Common usage patterns involve invoking the tool against live databases on hosts managed by SaltStack or Terraform and coordinating with change control systems such as JIRA and ServiceNow. Examples include adding indexes for workloads generated by Magento stores, adjusting VARCHAR columns for WordPress sites, and modifying schemas backing Postgres-to-MySQL migration workflows used by Dropbox. Administrators often run pt-online-schema-change with replication-aware options when using MySQL Replication, Group Replication, or Galera Cluster to avoid replication lag and inconsistencies. Integration examples show combining the tool with backup solutions like Percona XtraBackup and point-in-time recovery workflows in Amazon Aurora migrations.
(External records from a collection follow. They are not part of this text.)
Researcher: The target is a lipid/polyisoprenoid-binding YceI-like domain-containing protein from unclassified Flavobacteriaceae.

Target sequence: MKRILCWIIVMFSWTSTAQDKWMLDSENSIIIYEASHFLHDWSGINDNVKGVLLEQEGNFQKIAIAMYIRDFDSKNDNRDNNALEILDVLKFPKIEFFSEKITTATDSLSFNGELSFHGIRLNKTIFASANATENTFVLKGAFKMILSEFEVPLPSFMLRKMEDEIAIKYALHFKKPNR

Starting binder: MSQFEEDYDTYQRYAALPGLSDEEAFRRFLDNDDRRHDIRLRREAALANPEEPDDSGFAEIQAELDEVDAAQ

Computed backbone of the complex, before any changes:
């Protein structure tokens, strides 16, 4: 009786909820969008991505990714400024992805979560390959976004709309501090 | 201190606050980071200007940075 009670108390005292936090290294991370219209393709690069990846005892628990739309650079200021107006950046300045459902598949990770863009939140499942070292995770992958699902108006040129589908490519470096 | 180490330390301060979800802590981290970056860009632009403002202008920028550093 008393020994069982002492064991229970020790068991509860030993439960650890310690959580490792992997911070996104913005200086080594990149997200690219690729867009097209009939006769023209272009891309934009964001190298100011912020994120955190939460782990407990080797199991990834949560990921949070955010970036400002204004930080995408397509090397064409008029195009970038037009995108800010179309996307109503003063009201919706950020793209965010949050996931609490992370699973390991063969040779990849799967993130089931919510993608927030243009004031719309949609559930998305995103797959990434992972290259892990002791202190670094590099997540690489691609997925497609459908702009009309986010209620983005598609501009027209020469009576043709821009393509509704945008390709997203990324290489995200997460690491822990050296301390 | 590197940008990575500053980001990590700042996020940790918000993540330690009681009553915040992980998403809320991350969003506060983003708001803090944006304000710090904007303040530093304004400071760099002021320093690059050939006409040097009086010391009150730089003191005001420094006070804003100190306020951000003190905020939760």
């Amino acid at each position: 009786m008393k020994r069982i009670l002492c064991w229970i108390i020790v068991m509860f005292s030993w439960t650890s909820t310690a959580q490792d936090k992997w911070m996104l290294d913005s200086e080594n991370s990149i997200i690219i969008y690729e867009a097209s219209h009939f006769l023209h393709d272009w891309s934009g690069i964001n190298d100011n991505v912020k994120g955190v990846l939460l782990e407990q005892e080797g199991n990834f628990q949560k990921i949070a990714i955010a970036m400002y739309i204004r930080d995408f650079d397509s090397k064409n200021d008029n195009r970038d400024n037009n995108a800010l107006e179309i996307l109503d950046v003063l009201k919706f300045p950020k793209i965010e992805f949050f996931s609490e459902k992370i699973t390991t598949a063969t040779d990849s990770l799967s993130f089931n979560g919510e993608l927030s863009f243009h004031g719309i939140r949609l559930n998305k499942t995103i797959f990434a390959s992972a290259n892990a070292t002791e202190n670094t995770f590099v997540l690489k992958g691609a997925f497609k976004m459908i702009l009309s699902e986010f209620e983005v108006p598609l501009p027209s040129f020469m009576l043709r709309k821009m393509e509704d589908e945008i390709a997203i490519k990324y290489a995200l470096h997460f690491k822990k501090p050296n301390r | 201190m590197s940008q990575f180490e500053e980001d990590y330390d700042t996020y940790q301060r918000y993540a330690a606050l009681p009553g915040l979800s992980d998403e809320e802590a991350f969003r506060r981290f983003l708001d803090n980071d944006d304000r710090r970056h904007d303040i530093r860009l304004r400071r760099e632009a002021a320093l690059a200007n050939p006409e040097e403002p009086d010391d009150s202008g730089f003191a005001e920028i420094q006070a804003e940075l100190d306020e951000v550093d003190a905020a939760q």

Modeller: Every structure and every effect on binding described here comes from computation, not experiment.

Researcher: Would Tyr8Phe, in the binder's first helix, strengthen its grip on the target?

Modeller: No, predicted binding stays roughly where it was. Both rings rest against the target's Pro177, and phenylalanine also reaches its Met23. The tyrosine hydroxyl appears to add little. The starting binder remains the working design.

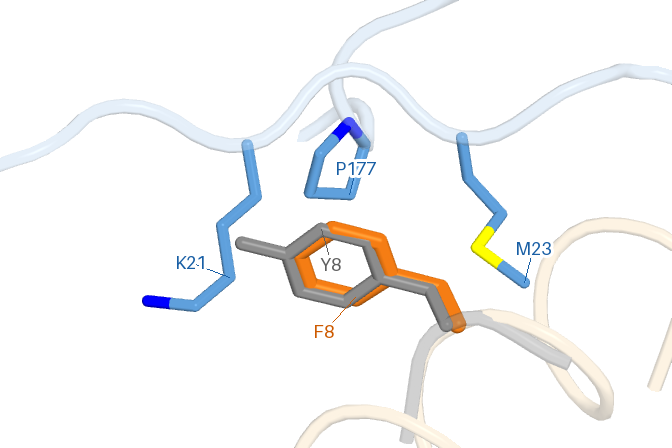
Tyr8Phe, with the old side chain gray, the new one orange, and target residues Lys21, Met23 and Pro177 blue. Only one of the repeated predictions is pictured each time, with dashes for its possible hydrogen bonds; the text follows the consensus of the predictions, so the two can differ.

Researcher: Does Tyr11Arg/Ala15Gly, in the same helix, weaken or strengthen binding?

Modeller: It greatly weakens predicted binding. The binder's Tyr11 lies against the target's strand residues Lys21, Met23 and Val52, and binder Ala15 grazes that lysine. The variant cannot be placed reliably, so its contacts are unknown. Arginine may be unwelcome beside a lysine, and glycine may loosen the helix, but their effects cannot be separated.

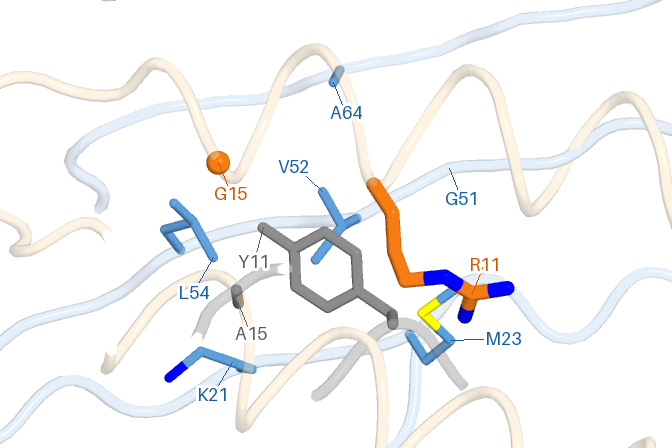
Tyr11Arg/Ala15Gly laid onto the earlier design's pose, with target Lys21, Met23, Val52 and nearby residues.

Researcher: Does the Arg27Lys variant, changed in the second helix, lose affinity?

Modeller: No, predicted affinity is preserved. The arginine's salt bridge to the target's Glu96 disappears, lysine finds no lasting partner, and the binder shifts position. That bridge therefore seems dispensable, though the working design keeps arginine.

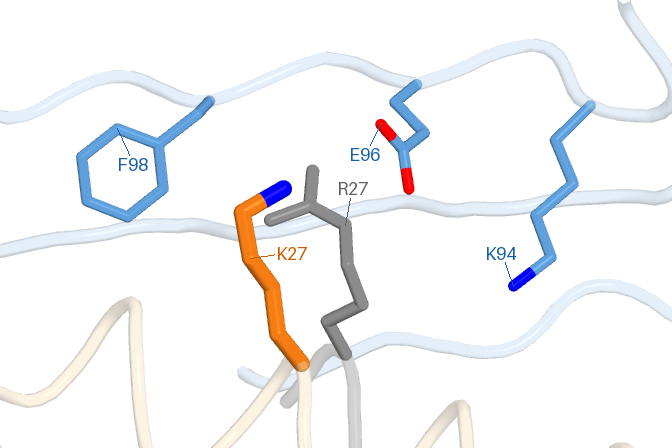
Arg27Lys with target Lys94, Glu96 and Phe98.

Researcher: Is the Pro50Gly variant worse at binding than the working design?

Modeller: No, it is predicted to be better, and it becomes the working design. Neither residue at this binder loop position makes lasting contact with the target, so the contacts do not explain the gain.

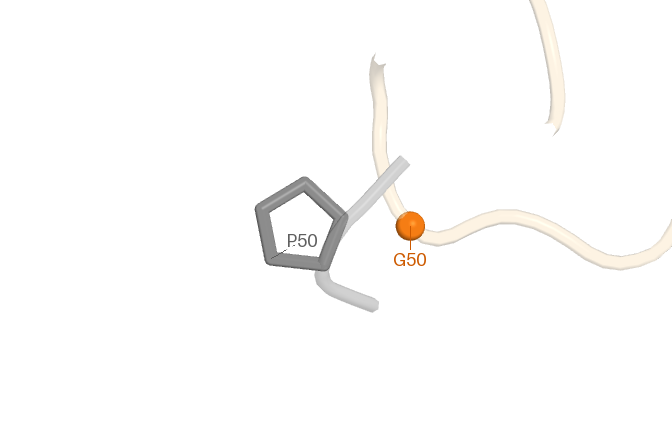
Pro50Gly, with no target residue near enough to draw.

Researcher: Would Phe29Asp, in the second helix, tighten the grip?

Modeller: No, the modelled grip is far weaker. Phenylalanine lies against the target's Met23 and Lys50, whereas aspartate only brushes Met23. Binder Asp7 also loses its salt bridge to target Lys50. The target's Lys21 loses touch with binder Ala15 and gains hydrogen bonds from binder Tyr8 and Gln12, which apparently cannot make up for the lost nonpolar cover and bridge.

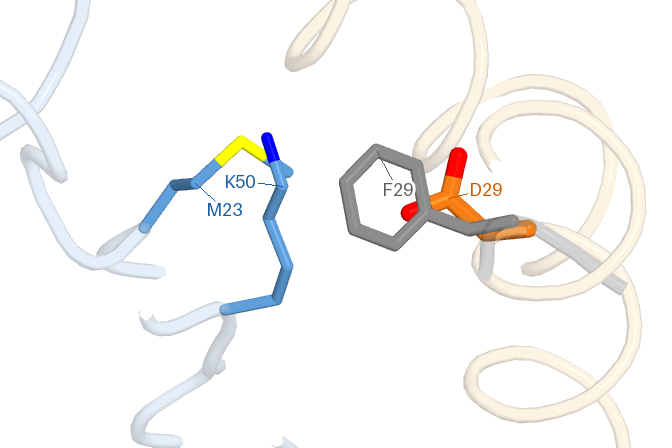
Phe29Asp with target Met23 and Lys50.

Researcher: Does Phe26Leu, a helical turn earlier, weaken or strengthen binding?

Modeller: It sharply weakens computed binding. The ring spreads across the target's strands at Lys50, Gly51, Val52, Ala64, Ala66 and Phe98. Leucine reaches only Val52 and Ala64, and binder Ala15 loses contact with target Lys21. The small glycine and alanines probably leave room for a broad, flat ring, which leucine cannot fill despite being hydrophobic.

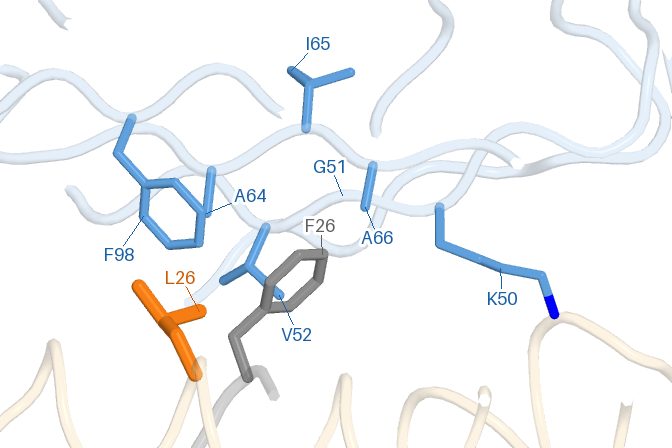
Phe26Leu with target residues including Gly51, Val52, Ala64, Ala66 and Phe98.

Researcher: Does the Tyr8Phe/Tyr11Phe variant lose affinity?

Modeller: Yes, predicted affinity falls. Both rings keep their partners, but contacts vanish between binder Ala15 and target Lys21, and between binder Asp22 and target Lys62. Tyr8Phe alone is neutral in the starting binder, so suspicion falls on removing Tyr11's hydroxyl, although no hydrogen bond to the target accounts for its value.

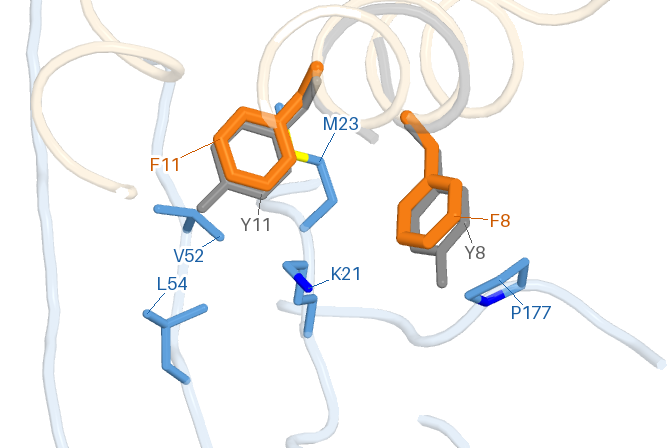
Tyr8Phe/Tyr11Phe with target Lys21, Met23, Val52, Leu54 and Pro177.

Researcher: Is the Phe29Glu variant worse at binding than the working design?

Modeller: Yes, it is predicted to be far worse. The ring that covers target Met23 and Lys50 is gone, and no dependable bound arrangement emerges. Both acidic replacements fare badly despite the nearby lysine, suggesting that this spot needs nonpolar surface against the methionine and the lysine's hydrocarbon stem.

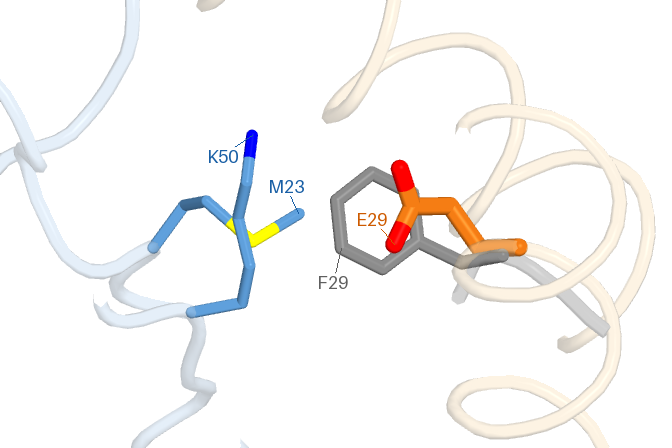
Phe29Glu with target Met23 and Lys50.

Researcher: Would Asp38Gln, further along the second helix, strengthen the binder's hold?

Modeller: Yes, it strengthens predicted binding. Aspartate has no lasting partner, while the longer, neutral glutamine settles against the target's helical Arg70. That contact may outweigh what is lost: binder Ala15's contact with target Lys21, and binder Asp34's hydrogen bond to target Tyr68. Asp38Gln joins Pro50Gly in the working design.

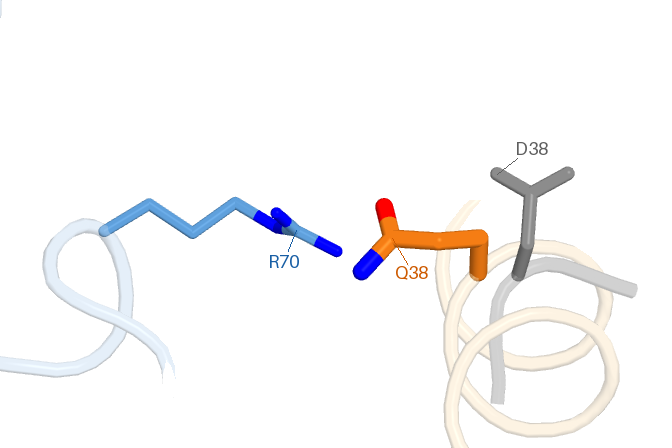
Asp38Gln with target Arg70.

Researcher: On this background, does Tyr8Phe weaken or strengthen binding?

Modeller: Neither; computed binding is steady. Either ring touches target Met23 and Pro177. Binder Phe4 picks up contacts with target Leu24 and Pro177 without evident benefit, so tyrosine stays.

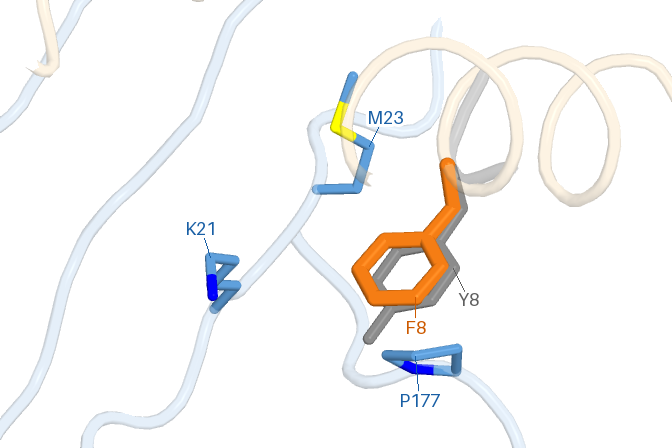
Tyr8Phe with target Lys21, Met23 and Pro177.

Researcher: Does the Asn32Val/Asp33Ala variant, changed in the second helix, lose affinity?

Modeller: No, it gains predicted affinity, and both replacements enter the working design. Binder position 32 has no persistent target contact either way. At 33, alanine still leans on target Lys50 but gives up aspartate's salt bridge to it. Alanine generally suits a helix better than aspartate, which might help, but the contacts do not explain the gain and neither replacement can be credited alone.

pt-online-schema-change reduces downtime but introduces risks such as trigger overhead, replication lag, and increased disk I/O affecting systems like Redis caching layers or Elasticsearch indexing pipelines. It requires careful coordination to avoid conflicts with long-running transactions from applications like Drupal or data warehouses like Snowflake. Limitations include incompatibilities with certain operations (for example, changing primary keys or operations on tables with foreign key constraints as encountered in Oracle Database migrations) and edge cases in versions of MySQL where metadata locking semantics differ. Performance tuning typically involves adjusting --chunk-size, --sleep, and transaction behavior while monitoring metrics reported to New Relic, Datadog, or Splunk.
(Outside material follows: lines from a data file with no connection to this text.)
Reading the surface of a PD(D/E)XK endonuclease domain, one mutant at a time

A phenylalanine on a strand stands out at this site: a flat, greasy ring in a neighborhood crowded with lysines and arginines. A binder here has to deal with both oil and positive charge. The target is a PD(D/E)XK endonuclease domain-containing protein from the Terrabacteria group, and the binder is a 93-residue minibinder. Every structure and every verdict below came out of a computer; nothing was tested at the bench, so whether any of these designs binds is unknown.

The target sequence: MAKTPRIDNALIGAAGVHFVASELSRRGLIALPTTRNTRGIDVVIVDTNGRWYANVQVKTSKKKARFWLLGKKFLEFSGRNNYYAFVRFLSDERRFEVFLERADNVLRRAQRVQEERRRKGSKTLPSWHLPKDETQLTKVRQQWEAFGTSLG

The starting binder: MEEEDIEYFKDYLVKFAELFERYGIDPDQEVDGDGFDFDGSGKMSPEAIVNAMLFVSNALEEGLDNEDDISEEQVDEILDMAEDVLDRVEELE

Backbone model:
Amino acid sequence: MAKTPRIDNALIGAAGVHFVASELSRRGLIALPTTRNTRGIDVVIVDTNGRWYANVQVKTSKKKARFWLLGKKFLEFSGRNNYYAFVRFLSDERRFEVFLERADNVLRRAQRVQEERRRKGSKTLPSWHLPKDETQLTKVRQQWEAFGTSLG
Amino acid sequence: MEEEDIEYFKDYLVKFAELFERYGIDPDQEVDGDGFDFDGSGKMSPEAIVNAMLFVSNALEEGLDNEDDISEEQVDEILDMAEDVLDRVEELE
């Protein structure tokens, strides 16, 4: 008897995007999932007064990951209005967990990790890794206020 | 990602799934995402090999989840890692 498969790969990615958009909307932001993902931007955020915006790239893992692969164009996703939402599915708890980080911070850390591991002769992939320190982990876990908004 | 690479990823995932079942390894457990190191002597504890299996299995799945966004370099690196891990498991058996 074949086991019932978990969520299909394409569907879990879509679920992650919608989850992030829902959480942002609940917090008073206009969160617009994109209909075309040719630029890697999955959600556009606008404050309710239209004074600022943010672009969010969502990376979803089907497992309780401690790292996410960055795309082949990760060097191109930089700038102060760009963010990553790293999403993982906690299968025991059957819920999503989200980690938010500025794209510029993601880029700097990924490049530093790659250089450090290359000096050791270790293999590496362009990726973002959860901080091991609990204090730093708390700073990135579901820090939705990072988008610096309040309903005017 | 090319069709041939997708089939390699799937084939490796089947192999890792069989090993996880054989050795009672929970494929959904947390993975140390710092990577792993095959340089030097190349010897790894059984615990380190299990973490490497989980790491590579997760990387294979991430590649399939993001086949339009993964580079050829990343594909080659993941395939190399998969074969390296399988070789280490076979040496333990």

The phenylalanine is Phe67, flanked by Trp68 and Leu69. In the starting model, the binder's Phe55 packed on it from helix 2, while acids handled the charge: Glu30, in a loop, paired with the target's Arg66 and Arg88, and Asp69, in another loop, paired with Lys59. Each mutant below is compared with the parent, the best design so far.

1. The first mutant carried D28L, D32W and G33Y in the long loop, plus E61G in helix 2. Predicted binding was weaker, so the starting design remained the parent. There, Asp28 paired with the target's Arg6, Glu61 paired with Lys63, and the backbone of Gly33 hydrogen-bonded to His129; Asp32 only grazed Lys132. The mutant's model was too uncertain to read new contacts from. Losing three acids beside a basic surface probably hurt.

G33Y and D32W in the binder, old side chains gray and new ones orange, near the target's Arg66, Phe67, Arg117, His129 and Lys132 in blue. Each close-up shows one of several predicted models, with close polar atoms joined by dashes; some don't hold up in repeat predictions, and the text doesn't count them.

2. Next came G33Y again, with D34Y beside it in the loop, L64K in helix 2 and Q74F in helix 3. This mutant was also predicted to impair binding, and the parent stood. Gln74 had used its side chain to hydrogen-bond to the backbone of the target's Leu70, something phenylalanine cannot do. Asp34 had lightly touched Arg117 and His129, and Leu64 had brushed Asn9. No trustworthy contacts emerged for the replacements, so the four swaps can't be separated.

pt-online-schema-change requires client access to the target MySQL server with privileges sufficient to create tables, triggers, and perform DML operations; it is compatible with distributions and forks such as Oracle MySQL, MariaDB, and Percona Server for MySQL. The host environment typically runs on Unix-like systems including Ubuntu, Debian, CentOS, and Red Hat Enterprise Linux, and uses Perl modules common to distributions maintained by organizations like Debian Project and Red Hat. The tool assumes InnoDB or compatible storage engines for safe online operations and may not support engines with differing transactional semantics without risk, as documented in operational playbooks used by Wikimedia Foundation and large-scale deployments at NASA.
pt-online-schema-change was introduced by Percona as part of the Percona Toolkit to address operational challenges faced by teams at companies such as Flickr, StumbleUpon, and AOL. Its development responded to needs articulated in conference talks at Percona Live, MySQL Connect, and OSCON and has evolved in dialogue with contributors from Oracle Corporation engineers, independent consultants, and open-source communities including developers from GitLab and Red Hat. The approach draws lineage from earlier industry practices, including online schema change techniques pioneered at Facebook and tools like gh-ost and has been referenced in technical literature and blog posts by Jeremy Cole and other database practitioners.
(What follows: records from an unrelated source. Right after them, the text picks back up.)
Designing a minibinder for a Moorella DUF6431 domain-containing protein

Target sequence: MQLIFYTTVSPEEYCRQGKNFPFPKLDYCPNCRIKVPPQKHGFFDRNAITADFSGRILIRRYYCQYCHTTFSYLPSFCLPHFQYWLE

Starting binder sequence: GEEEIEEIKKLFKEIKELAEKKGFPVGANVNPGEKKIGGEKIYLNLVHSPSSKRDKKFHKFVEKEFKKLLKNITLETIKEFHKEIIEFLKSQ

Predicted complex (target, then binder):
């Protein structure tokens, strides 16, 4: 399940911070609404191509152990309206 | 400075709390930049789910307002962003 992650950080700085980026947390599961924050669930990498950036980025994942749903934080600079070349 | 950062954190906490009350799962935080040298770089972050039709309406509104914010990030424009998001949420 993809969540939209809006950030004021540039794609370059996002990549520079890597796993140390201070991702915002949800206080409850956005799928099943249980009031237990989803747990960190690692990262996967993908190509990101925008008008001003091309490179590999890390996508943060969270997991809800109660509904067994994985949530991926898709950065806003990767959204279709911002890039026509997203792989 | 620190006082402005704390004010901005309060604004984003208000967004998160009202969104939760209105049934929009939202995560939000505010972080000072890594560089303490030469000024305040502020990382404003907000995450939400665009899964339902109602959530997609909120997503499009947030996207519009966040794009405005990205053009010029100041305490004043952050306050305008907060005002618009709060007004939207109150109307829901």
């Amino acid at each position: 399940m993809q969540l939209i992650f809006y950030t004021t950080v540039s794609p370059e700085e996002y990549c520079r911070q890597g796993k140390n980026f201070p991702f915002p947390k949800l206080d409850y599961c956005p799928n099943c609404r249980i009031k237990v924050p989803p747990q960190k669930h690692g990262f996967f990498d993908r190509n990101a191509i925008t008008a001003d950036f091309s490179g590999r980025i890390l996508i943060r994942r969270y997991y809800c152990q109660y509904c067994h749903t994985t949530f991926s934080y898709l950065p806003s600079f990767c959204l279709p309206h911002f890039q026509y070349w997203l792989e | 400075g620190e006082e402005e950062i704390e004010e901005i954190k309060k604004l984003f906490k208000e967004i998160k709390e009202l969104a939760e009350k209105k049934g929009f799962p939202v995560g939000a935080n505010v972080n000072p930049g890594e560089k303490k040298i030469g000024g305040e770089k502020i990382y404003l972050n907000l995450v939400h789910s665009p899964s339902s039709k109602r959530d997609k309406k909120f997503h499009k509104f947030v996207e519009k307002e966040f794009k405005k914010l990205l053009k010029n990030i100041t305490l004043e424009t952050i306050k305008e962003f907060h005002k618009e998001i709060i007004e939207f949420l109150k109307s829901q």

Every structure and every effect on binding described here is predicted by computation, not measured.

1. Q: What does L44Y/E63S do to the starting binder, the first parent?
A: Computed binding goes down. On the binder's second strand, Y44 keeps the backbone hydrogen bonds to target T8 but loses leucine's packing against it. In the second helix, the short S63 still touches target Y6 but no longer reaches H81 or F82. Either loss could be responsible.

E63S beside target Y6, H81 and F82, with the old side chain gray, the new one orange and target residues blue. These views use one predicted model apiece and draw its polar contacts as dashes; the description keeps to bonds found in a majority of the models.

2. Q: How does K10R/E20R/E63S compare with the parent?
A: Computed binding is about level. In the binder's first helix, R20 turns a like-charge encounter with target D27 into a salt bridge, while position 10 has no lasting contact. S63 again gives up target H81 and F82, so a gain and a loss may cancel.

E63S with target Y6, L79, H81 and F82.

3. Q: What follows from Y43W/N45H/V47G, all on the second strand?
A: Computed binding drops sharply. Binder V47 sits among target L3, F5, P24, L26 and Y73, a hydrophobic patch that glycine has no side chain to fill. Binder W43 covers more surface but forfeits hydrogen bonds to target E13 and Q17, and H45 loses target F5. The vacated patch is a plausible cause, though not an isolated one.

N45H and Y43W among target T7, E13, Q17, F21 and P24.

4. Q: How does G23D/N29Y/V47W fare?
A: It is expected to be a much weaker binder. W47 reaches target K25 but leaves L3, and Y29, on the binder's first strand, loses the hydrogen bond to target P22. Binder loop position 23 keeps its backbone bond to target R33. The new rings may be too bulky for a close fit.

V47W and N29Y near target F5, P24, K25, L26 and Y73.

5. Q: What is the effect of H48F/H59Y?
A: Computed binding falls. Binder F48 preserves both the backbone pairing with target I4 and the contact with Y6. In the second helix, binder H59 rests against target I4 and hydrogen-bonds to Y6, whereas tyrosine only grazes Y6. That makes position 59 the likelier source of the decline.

Notable alternatives include gh-ost, Online Schema Change for MySQL (OSC), and native online DDL features introduced in MySQL 5.6 and enhanced in MySQL 5.7 and MySQL 8.0. Related tooling for migration and orchestration comprises Flyway, Liquibase, Alembic (software), and ecosystem components such as pt-archiver and pt-table-checksum from the Percona Toolkit. Operational ecosystems often combine these with CI/CD platforms like Jenkins, GitHub Actions, and GitLab CI/CD to automate safe schema evolution in production environments.